A couple of things indicating your formulation is incorrect:

  • k*inner(grad(T), grad(s))*dx doesn’t make sense for the heat equation’s variational form if you want k to be a tensor. This is why UFL was throwing an error when you set the shape to (3, 3)
  • values = as_tensor([[100., 0, 0],[0, 100., 0],[0, 0, 100.]]) You’re overwriting the values variable here which makes the underlying callback redundant. Check the demos.

See the following code which gives me something that (at least) looks reasonable.

import numpy as np
from dolfin import *

mesh = UnitSquareMesh(32, 32)


# Define thermal conductivity
class Thermal_Conductivity(UserExpression):

    def __init__(self, markers, **kwargs):
        super().__init__(**kwargs) # This part is new!
        self.markers = markers
    
    def eval_cell(self, values, x, cell):
        if self.markers[cell.index] == 0:
            k = np.array([[1.0, 0.0],
            			  [0.0, 1.0]])
            values[:] = k.flatten()
        else:
            k = np.array([[2.0, -1.0],
            			  [-1.0, 2.0]])
            values[:] = k.flatten()

    def value_shape(self):
    	return (2, 2)
            

subdomains = MeshFunction("size_t", mesh, mesh.topology().dim(), 0)
AutoSubDomain(lambda x, on: x[0] > 0.5).mark(subdomains, 1)

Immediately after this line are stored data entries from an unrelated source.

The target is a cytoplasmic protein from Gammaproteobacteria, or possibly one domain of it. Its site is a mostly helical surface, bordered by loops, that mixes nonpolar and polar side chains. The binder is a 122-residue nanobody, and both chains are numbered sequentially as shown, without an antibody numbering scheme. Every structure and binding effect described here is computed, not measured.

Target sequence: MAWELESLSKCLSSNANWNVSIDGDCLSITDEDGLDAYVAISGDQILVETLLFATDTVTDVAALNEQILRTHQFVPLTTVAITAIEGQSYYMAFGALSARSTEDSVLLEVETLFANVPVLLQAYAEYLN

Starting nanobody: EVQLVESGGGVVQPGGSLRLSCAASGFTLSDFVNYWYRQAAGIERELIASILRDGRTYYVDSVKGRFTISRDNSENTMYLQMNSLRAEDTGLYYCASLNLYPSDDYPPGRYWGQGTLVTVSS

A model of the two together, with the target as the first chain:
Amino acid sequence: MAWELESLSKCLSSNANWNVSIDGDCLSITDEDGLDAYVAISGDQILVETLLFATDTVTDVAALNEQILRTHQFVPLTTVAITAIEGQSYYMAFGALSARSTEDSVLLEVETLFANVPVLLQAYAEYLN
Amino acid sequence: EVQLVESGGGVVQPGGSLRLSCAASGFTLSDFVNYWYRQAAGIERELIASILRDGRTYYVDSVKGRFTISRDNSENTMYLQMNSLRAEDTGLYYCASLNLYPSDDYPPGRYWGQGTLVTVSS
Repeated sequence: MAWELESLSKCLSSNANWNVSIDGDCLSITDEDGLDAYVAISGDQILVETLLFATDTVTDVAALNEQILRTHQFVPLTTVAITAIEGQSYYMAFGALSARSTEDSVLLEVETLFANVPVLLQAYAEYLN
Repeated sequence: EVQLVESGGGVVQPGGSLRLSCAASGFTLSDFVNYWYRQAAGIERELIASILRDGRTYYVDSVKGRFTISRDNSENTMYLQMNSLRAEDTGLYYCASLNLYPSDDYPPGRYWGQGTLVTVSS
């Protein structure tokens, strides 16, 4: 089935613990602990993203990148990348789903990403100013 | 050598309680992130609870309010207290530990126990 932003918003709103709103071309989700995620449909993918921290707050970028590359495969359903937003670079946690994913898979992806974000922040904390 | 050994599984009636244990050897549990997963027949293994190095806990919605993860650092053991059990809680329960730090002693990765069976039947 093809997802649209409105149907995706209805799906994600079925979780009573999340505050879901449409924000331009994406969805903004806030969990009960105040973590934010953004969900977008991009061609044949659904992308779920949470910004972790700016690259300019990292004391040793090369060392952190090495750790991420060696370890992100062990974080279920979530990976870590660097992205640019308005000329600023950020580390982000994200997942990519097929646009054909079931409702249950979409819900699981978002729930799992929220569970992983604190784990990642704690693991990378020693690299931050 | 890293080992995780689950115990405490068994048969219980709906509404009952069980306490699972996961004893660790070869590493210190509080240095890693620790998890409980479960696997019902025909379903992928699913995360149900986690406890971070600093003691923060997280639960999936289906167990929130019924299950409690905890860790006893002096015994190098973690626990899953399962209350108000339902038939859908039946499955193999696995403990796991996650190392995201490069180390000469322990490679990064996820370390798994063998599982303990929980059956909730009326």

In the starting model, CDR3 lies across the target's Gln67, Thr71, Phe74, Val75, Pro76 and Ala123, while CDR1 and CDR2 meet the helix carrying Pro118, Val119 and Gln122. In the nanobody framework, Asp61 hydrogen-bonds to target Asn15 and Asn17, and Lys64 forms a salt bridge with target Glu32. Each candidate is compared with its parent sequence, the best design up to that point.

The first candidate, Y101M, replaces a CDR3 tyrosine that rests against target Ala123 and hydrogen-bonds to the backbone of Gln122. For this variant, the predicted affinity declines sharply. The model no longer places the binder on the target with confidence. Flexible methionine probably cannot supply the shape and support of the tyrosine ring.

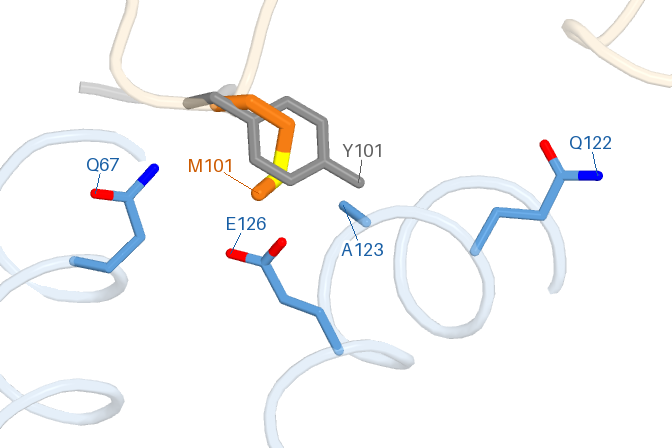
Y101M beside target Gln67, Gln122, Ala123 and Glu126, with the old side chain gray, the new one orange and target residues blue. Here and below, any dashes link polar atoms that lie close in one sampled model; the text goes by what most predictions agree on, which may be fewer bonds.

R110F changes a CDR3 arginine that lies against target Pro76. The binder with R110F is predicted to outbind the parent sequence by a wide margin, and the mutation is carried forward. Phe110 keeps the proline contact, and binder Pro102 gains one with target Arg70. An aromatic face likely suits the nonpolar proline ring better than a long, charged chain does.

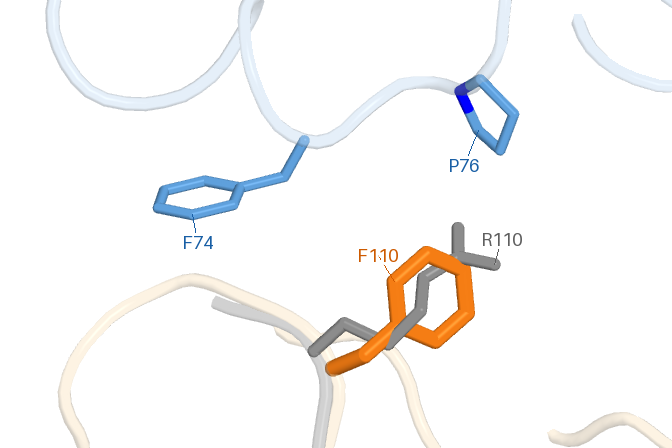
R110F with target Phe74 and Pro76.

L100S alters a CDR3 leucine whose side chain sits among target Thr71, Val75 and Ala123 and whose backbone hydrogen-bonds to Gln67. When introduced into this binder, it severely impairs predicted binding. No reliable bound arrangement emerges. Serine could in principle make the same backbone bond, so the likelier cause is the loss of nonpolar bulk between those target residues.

k = Thermal_Conductivity(subdomains, degree=1)


# Build function space
V = FunctionSpace(mesh, 'CG', 1)
T = TrialFunction(V)
s = TestFunction(V)
n = FacetNormal(mesh)

bcs = [DirichletBC(V, Constant(1.0), "on_boundary")]

f = Constant(1.0)
F = inner(k*grad(T), grad(s))*dx - f*s*dx

a, L = lhs(F), rhs(F)

# Create VTK files for visualization output
vtkfile_T = File('Temperature.pvd')

T = Function(V, name='Temperature')
solve(a == L, T, bcs, solver_parameters={'linear_solver':'mumps'})

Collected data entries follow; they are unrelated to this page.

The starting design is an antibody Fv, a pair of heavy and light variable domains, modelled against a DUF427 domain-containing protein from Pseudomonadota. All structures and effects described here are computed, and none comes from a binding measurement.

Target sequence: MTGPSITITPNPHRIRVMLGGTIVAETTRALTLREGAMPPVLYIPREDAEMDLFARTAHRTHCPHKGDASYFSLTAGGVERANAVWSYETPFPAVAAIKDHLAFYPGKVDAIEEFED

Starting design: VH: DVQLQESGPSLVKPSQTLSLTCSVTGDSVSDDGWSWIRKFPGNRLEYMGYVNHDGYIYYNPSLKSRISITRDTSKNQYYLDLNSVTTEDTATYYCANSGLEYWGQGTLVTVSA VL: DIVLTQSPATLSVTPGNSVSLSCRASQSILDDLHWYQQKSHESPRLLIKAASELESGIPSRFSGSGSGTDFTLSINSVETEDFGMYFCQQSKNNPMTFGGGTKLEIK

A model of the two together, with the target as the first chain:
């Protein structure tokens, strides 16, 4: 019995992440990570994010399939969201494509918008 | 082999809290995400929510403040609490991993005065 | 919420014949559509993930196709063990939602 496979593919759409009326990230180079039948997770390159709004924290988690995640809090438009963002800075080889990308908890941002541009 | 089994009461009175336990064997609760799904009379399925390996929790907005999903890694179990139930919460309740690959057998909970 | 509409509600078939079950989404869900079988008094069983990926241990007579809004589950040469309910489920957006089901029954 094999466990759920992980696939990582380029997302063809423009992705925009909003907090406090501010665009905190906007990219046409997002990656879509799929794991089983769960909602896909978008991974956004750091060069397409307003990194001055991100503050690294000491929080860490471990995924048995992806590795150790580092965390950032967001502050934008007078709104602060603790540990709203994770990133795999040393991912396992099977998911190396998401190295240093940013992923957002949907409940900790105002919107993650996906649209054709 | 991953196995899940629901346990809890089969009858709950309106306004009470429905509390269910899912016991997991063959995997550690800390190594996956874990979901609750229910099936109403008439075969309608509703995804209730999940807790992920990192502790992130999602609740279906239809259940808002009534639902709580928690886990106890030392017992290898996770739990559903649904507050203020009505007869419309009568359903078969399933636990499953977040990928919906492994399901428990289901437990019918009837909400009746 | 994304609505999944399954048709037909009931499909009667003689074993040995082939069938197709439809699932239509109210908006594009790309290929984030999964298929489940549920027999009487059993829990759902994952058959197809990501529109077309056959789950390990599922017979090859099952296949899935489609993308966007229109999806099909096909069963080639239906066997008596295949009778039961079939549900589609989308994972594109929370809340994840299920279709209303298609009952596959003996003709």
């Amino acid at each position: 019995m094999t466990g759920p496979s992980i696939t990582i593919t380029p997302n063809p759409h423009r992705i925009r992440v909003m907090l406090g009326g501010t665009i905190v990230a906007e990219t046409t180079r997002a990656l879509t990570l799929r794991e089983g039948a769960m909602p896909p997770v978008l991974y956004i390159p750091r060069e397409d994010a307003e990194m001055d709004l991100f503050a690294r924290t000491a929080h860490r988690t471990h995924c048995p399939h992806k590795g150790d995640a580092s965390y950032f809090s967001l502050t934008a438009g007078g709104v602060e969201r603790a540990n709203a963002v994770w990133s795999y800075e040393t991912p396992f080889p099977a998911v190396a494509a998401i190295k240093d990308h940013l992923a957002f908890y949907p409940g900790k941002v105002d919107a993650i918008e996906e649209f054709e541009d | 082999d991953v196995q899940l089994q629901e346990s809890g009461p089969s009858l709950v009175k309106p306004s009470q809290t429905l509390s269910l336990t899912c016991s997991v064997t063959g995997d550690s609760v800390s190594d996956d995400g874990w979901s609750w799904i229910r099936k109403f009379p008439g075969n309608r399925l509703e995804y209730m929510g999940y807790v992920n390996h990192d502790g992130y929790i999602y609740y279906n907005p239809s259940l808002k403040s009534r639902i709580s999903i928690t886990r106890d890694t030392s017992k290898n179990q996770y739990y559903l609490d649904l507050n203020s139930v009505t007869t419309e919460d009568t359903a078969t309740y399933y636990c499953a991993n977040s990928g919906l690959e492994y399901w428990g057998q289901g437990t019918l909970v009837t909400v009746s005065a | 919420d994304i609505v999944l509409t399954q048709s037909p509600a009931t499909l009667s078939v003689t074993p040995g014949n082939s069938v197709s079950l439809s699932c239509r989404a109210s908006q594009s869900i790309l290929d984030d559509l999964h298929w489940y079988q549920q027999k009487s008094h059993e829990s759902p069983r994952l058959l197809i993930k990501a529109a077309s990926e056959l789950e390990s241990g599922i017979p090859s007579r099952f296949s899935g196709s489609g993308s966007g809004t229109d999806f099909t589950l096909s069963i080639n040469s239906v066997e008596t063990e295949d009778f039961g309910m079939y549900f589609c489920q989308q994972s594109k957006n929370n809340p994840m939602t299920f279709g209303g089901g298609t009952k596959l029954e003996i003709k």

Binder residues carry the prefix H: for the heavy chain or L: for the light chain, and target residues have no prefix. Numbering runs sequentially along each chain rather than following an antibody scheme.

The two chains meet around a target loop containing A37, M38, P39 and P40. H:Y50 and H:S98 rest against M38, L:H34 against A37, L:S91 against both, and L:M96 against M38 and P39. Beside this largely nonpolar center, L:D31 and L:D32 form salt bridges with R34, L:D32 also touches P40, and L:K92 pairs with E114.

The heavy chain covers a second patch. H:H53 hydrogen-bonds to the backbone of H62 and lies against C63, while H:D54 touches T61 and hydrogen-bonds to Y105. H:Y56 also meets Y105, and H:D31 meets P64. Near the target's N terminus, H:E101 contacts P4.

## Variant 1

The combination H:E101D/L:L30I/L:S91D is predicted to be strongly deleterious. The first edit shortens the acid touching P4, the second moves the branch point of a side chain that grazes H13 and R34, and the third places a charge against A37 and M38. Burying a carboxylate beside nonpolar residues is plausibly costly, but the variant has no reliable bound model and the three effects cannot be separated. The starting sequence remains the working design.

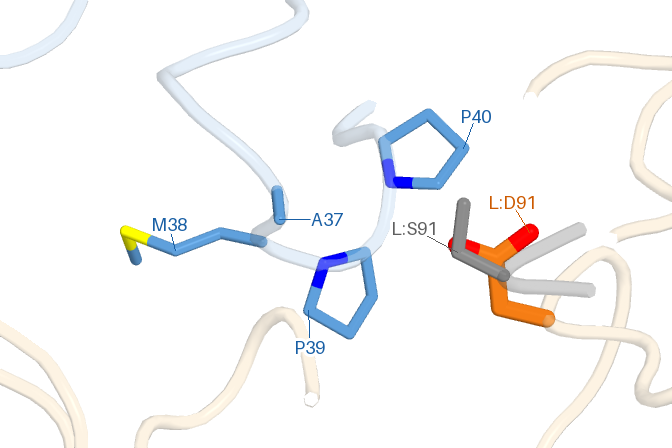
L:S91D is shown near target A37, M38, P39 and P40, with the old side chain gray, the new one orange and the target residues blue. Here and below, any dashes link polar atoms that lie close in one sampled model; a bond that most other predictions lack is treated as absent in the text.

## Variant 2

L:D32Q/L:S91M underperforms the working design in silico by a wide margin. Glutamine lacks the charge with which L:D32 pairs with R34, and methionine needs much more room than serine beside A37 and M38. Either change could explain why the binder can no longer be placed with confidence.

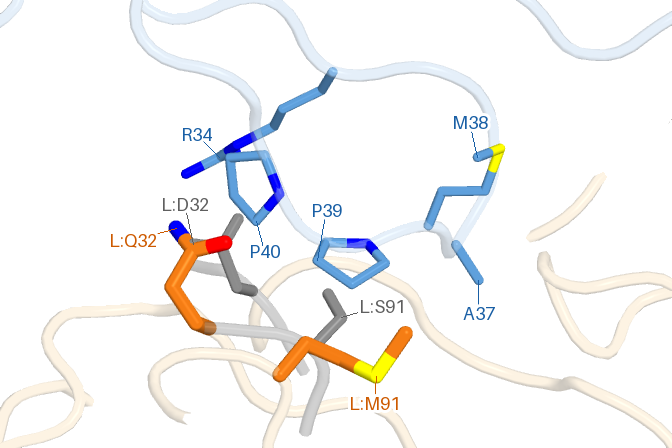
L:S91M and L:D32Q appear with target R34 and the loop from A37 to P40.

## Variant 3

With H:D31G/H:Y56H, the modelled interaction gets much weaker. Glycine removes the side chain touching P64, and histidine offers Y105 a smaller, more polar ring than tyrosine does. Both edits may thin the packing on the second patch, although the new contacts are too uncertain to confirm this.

# Save solution to file (VTK)
vtkfile_T << T

image

2 Likes

Thank you very much! That works perfectly and yields physical solutions.
I noticed that with an anisotropic thermal conductivity, the solver takes about 4 times longer to converge. Is that to be expected?
Also, k = Thermal_Conductivity(subdomains, degree=0) instead of degre=1 yields the same solution but is faster.